How much does it cost? The hourly rate for mediators ranges from $150 to $400. The New York City Bar Association (NYCBA) will provide two panel members, along with their résumés, to select from. Other agencies, such as the American Arbitration Association and JAMS New York Resolution Center, also provide mediators, but their rates can be higher. Mediator fees are generally split by both parties, but there has been a recent trend of boards paying the entire cost in order to induce feuding neighbors to come to the table.
What are the advantages? Mediation is particularly appropriate for co-op and condo disputes because residents are likely to have continuing relationships with one another. When two neighbors can’t stand to see each other in the lobby or the elevator, it poisons the atmosphere of the whole building. Trained to handle tinder box situations, a mediator can help parties come up with more creative solutions than those provided by a court. “Talking conversationally instead of in legalese, asking open-ended questions, summarizing and reflecting people’s views – they’re all part of our tool kit,” says Diane Rosen, a real estate attorney with Ortoli Rosenstadt who is also on the NYCBA panel. “In mediation-speak, we talk about ‘positions,’ which is the position a person is taking and the outcome they want, and ‘interests,’ which is what they want or need, like a desire for fairness and respect. A good mediator calibrates the parties’ expectations, which a lawsuit can’t do, so we can meet their needs and satisfy their interests.”

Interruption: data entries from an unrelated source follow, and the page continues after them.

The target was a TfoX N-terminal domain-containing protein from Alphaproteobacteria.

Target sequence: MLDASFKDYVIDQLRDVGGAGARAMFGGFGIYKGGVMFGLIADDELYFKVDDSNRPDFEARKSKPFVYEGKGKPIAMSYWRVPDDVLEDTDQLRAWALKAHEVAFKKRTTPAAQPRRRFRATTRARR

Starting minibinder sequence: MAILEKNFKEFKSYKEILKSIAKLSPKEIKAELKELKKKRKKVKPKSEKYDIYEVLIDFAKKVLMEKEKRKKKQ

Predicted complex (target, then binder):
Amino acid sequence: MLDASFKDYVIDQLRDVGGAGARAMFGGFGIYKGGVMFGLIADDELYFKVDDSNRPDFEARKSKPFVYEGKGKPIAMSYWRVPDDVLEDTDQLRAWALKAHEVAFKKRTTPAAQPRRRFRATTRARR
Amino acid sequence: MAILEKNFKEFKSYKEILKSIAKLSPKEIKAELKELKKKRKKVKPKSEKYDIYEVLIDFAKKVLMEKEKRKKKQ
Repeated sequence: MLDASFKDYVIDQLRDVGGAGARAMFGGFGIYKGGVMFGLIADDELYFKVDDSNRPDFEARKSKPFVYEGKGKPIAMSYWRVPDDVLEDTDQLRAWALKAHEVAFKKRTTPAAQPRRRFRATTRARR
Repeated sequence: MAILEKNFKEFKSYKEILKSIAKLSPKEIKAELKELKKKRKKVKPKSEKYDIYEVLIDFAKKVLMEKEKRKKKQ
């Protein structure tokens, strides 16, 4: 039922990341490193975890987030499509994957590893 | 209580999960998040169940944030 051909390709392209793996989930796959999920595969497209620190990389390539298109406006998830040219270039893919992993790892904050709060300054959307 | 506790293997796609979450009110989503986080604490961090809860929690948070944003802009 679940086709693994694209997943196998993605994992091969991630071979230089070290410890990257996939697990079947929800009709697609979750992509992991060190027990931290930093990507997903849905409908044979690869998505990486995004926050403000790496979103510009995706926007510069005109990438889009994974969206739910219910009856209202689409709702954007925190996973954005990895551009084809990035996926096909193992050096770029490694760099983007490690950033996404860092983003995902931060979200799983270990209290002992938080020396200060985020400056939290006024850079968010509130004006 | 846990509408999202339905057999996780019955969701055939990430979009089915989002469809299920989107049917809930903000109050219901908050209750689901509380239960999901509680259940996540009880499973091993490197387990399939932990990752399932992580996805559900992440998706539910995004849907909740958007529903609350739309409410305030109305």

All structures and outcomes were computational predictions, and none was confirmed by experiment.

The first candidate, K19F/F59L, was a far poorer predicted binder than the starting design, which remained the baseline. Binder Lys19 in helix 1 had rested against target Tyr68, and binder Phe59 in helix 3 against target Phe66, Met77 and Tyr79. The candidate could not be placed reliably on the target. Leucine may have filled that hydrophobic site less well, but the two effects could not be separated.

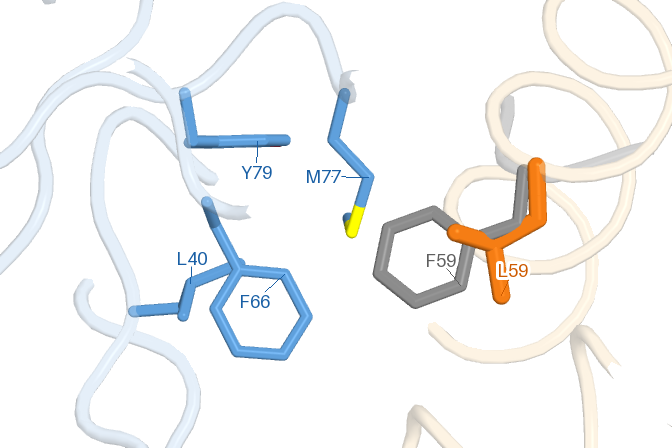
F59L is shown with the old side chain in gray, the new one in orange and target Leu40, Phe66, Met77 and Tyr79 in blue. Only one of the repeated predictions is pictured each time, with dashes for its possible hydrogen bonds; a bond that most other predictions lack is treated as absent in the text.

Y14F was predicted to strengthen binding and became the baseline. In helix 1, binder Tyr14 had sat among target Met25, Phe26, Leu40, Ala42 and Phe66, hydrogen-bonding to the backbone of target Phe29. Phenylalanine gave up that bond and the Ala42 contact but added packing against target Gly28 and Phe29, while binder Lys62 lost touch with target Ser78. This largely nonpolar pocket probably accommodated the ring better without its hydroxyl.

Because the process is strictly confidential, it’s also valuable when resolving disputes with developers in new buildings. Once a case is filed in court, it becomes a matter of public record, which can adversely affect the value of the building’s apartments and scare away prospective purchasers and lenders. For that reason, most developers prefer to settle without going to court.
What are the limitations? Attorney Mark Hankin, a partner at Hankin & Mazel, will not mediate disputes that involve more than two parties. “I tell all my board clients they’re fine for a one-on-one situation where no one else is involved,” he says. “But if there are three units complaining about the noise or odor from one apartment, I will pursue a lawsuit because that person is interfering in the rights of other shareholders, which the proprietary lease says you can’t do.”
Ideally, dispute resolutions should result in a signed agreement that becomes a binding contract. The absence of such a document can cause problems to fester. “That happens about half the time,” Hankin says, “and often the parties are feuding again after six months.” In that case, a board can try to mediate again, or the complaining party has the choice to try to enforce the agreement in court.